[Provided entries]

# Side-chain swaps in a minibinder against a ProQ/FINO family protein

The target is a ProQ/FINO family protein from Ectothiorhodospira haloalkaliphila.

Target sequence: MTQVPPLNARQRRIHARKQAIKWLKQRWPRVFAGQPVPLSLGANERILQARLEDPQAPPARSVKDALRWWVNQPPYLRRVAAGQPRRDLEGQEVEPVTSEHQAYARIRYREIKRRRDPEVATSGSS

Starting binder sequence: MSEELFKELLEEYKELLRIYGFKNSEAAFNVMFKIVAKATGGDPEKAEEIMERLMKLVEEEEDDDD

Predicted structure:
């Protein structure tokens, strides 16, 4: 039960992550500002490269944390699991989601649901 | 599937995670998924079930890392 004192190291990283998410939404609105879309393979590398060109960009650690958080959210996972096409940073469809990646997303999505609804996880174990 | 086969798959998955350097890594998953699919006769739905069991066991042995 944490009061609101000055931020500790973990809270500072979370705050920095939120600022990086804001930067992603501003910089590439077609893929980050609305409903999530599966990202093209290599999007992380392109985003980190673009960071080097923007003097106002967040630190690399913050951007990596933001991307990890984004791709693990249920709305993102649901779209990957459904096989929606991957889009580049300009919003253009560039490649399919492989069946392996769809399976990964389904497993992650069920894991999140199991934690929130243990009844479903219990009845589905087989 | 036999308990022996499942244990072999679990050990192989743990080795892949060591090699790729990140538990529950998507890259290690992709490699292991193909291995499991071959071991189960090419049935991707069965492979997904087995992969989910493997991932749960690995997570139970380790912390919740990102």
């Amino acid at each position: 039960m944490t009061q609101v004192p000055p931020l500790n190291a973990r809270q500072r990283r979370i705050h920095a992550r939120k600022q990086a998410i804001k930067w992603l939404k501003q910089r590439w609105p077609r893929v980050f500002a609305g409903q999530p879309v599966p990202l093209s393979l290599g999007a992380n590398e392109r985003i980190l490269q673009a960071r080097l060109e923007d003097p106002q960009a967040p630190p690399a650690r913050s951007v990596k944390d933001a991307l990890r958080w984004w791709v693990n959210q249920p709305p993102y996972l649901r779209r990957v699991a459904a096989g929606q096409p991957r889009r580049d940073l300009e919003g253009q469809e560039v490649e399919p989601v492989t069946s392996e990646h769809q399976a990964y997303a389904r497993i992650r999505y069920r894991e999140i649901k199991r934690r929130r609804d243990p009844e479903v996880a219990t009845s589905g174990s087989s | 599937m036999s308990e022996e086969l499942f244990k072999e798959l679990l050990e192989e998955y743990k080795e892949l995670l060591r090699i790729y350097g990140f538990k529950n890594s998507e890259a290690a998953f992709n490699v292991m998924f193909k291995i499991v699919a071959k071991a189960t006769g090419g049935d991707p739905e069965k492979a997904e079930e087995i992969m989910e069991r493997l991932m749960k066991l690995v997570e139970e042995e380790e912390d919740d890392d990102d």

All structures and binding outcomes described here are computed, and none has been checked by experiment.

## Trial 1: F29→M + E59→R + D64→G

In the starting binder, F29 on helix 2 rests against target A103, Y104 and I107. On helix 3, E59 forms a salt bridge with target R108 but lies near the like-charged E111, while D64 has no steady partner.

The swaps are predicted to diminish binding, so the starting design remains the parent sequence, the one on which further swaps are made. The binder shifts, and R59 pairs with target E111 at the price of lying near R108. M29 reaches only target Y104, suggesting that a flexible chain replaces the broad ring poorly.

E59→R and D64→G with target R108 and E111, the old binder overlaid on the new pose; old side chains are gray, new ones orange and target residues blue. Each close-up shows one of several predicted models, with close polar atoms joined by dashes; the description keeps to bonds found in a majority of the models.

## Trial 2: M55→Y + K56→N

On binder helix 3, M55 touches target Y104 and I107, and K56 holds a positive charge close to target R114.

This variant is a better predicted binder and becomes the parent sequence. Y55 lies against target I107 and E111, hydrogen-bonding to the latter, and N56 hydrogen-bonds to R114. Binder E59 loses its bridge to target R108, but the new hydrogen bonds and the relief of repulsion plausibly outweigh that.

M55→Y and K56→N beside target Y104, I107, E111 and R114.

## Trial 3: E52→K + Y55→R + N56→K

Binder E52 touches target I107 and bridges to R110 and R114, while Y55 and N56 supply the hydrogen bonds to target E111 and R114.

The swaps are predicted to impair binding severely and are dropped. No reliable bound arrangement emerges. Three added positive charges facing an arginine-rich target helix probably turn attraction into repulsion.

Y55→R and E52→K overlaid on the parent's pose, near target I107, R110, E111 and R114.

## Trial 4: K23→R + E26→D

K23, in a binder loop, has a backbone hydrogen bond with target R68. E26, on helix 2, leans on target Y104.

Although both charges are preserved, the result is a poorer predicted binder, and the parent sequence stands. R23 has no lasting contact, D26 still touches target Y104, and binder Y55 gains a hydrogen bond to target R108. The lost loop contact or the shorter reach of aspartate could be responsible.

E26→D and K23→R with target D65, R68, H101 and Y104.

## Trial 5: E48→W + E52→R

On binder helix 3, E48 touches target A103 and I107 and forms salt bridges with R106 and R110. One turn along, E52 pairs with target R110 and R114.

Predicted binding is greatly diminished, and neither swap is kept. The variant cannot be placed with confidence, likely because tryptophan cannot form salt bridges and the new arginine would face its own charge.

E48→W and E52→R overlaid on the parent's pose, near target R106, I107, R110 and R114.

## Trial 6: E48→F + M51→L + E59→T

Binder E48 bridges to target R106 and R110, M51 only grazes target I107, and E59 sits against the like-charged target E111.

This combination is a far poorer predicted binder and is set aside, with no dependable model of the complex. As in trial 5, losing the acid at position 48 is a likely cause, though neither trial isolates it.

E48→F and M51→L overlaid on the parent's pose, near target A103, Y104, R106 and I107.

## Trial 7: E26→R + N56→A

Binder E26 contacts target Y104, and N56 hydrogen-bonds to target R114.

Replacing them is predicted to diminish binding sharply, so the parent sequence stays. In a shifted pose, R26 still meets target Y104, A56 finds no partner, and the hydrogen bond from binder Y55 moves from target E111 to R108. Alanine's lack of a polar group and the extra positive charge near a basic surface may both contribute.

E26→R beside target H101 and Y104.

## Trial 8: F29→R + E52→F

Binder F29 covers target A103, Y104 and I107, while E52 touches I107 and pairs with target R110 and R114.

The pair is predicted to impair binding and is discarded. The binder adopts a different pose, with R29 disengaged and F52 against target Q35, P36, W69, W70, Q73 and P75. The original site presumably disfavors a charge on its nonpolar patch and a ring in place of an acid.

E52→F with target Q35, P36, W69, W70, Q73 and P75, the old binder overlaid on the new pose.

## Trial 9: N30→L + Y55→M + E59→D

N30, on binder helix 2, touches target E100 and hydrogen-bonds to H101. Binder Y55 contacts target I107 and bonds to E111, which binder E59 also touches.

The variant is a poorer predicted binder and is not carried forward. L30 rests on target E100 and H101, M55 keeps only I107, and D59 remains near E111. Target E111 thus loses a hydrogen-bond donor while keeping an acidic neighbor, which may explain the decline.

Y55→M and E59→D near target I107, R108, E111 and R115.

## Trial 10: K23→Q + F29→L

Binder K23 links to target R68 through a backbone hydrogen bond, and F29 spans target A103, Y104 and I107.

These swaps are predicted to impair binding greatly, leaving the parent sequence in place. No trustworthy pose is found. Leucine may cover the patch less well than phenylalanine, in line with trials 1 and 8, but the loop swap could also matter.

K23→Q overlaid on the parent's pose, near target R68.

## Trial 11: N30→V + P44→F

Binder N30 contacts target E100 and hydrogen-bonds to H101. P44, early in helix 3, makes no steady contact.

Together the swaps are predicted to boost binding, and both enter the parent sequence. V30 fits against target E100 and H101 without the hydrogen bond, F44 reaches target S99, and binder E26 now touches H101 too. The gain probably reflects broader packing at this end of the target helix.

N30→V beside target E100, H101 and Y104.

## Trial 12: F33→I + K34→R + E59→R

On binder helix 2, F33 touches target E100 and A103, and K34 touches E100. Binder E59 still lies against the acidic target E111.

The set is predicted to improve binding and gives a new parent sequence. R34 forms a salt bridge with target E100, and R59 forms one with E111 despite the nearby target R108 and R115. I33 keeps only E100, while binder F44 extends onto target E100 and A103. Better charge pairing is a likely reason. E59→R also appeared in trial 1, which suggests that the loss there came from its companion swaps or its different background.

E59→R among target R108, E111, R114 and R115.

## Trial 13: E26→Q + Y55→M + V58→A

[/Provided entries]

• _Work order_
Keeping every character as it is, restate the lines above that run from the line with "## Trial 11: N30→V + P44→F" through the line with "## Trial 12: F33→I + K34→R + E59→R", both included, and nothing else.

• _Completed task_
## Trial 11: N30→V + P44→F

Binder N30 contacts target E100 and hydrogen-bonds to H101. P44, early in helix 3, makes no steady contact.

Together the swaps are predicted to boost binding, and both enter the parent sequence. V30 fits against target E100 and H101 without the hydrogen bond, F44 reaches target S99, and binder E26 now touches H101 too. The gain probably reflects broader packing at this end of the target helix.

N30→V beside target E100, H101 and Y104.

## Trial 12: F33→I + K34→R + E59→R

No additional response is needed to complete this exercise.